───── Working data
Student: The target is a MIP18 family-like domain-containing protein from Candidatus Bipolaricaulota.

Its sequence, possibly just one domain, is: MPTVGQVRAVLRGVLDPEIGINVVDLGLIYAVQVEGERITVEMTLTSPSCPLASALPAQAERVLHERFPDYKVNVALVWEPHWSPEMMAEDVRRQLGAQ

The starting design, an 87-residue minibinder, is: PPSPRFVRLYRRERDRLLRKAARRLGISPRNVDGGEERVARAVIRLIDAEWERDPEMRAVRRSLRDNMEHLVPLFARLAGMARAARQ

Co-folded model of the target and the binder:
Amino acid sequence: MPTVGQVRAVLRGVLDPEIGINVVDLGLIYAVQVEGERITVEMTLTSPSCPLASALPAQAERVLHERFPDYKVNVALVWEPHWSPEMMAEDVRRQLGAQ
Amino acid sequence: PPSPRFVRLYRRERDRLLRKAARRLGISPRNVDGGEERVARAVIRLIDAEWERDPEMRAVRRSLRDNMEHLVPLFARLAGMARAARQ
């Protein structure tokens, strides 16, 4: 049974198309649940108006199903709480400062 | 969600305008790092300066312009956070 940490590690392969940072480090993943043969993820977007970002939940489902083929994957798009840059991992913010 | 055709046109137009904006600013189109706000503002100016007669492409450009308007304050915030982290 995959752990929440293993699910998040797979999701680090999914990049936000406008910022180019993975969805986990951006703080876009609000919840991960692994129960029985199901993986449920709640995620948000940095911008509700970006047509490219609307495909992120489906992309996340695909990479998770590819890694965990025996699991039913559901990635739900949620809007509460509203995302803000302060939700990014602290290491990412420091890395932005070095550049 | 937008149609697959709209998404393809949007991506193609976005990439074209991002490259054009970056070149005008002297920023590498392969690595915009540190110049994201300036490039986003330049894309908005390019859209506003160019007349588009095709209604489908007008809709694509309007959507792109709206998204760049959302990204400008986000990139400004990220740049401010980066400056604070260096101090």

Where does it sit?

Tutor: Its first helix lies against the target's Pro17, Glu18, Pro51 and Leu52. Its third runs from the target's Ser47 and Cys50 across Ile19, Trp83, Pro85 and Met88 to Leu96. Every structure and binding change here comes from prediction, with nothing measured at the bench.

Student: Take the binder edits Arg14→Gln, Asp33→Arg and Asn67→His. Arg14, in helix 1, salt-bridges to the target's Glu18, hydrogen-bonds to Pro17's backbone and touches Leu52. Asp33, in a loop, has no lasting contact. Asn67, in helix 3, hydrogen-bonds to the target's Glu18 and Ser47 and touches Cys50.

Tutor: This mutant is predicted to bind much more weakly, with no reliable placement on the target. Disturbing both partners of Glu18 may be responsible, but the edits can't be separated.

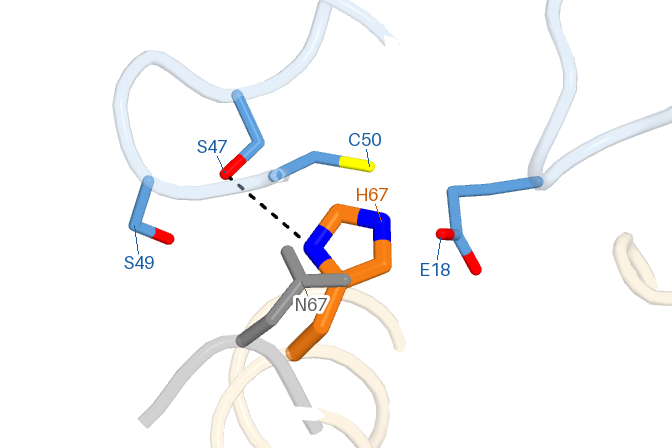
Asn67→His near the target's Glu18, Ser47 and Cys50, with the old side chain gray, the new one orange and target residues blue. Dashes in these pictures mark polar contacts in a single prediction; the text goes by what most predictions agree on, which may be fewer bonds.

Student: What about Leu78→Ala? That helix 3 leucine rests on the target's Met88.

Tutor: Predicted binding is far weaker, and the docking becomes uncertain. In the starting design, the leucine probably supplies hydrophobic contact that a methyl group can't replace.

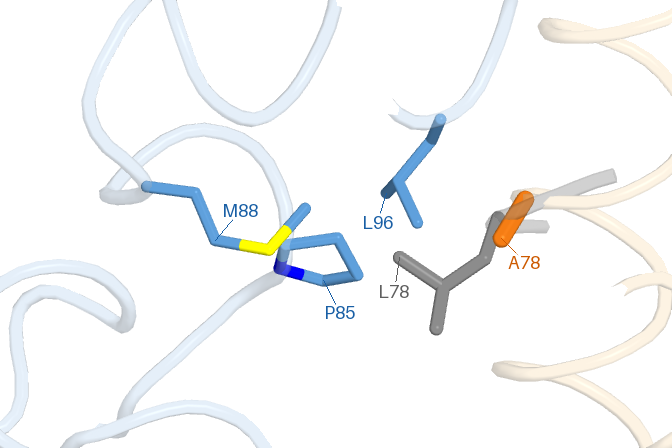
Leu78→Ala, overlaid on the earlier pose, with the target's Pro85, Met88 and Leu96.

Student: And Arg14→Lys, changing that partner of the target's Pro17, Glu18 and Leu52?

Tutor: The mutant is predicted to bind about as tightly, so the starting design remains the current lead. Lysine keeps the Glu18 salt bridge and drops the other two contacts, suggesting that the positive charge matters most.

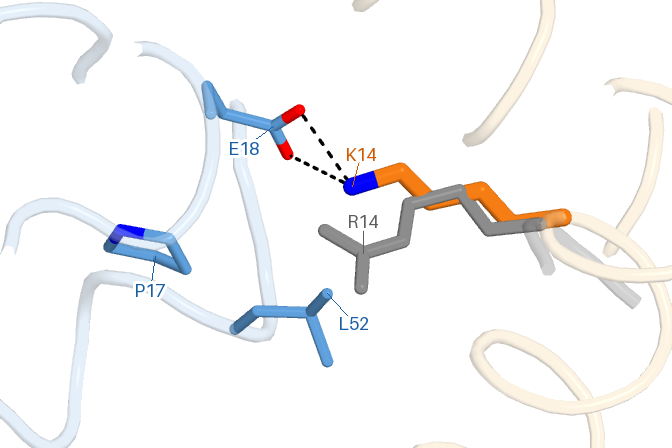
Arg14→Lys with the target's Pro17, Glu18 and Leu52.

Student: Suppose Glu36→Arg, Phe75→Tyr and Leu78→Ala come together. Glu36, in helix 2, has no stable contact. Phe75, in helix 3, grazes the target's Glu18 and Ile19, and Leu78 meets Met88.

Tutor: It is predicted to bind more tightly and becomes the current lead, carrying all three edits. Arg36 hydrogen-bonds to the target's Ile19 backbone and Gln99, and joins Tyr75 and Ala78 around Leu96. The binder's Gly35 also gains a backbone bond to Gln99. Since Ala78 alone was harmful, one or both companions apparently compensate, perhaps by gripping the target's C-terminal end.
──────────
**What to produce:**
Type out the entries again without a single change, and leave the pictures out.

**Result of this exercise:**
Student: The target is a MIP18 family-like domain-containing protein from Candidatus Bipolaricaulota.

Its sequence, possibly just one domain, is: MPTVGQVRAVLRGVLDPEIGINVVDLGLIYAVQVEGERITVEMTLTSPSCPLASALPAQAERVLHERFPDYKVNVALVWEPHWSPEMMAEDVRRQLGAQ

The starting design, an 87-residue minibinder, is: PPSPRFVRLYRRERDRLLRKAARRLGISPRNVDGGEERVARAVIRLIDAEWERDPEMRAVRRSLRDNMEHLVPLFARLAGMARAARQ

Co-folded model of the target and the binder:
Amino acid sequence: MPTVGQVRAVLRGVLDPEIGINVVDLGLIYAVQVEGERITVEMTLTSPSCPLASALPAQAERVLHERFPDYKVNVALVWEPHWSPEMMAEDVRRQLGAQ
Amino acid sequence: PPSPRFVRLYRRERDRLLRKAARRLGISPRNVDGGEERVARAVIRLIDAEWERDPEMRAVRRSLRDNMEHLVPLFARLAGMARAARQ
């Protein structure tokens, strides 16, 4: 049974198309649940108006199903709480400062 | 969600305008790092300066312009956070 940490590690392969940072480090993943043969993820977007970002939940489902083929994957798009840059991992913010 | 055709046109137009904006600013189109706000503002100016007669492409450009308007304050915030982290 995959752990929440293993699910998040797979999701680090999914990049936000406008910022180019993975969805986990951006703080876009609000919840991960692994129960029985199901993986449920709640995620948000940095911008509700970006047509490219609307495909992120489906992309996340695909990479998770590819890694965990025996699991039913559901990635739900949620809007509460509203995302803000302060939700990014602290290491990412420091890395932005070095550049 | 937008149609697959709209998404393809949007991506193609976005990439074209991002490259054009970056070149005008002297920023590498392969690595915009540190110049994201300036490039986003330049894309908005390019859209506003160019007349588009095709209604489908007008809709694509309007959507792109709206998204760049959302990204400008986000990139400004990220740049401010980066400056604070260096101090």

Where does it sit?

Tutor: Its first helix lies against the target's Pro17, Glu18, Pro51 and Leu52. Its third runs from the target's Ser47 and Cys50 across Ile19, Trp83, Pro85 and Met88 to Leu96. Every structure and binding change here comes from prediction, with nothing measured at the bench.

Student: Take the binder edits Arg14→Gln, Asp33→Arg and Asn67→His. Arg14, in helix 1, salt-bridges to the target's Glu18, hydrogen-bonds to Pro17's backbone and touches Leu52. Asp33, in a loop, has no lasting contact. Asn67, in helix 3, hydrogen-bonds to the target's Glu18 and Ser47 and touches Cys50.

Tutor: This mutant is predicted to bind much more weakly, with no reliable placement on the target. Disturbing both partners of Glu18 may be responsible, but the edits can't be separated.

Asn67→His near the target's Glu18, Ser47 and Cys50, with the old side chain gray, the new one orange and target residues blue. Dashes in these pictures mark polar contacts in a single prediction; the text goes by what most predictions agree on, which may be fewer bonds.

Student: What about Leu78→Ala? That helix 3 leucine rests on the target's Met88.

Tutor: Predicted binding is far weaker, and the docking becomes uncertain. In the starting design, the leucine probably supplies hydrophobic contact that a methyl group can't replace.

Leu78→Ala, overlaid on the earlier pose, with the target's Pro85, Met88 and Leu96.

Student: And Arg14→Lys, changing that partner of the target's Pro17, Glu18 and Leu52?

Tutor: The mutant is predicted to bind about as tightly, so the starting design remains the current lead. Lysine keeps the Glu18 salt bridge and drops the other two contacts, suggesting that the positive charge matters most.

Arg14→Lys with the target's Pro17, Glu18 and Leu52.

Student: Suppose Glu36→Arg, Phe75→Tyr and Leu78→Ala come together. Glu36, in helix 2, has no stable contact. Phe75, in helix 3, grazes the target's Glu18 and Ile19, and Leu78 meets Met88.

Tutor: It is predicted to bind more tightly and becomes the current lead, carrying all three edits. Arg36 hydrogen-bonds to the target's Ile19 backbone and Gln99, and joins Tyr75 and Ala78 around Leu96. The binder's Gly35 also gains a backbone bond to Gln99. Since Ala78 alone was harmful, one or both companions apparently compensate, perhaps by gripping the target's C-terminal end.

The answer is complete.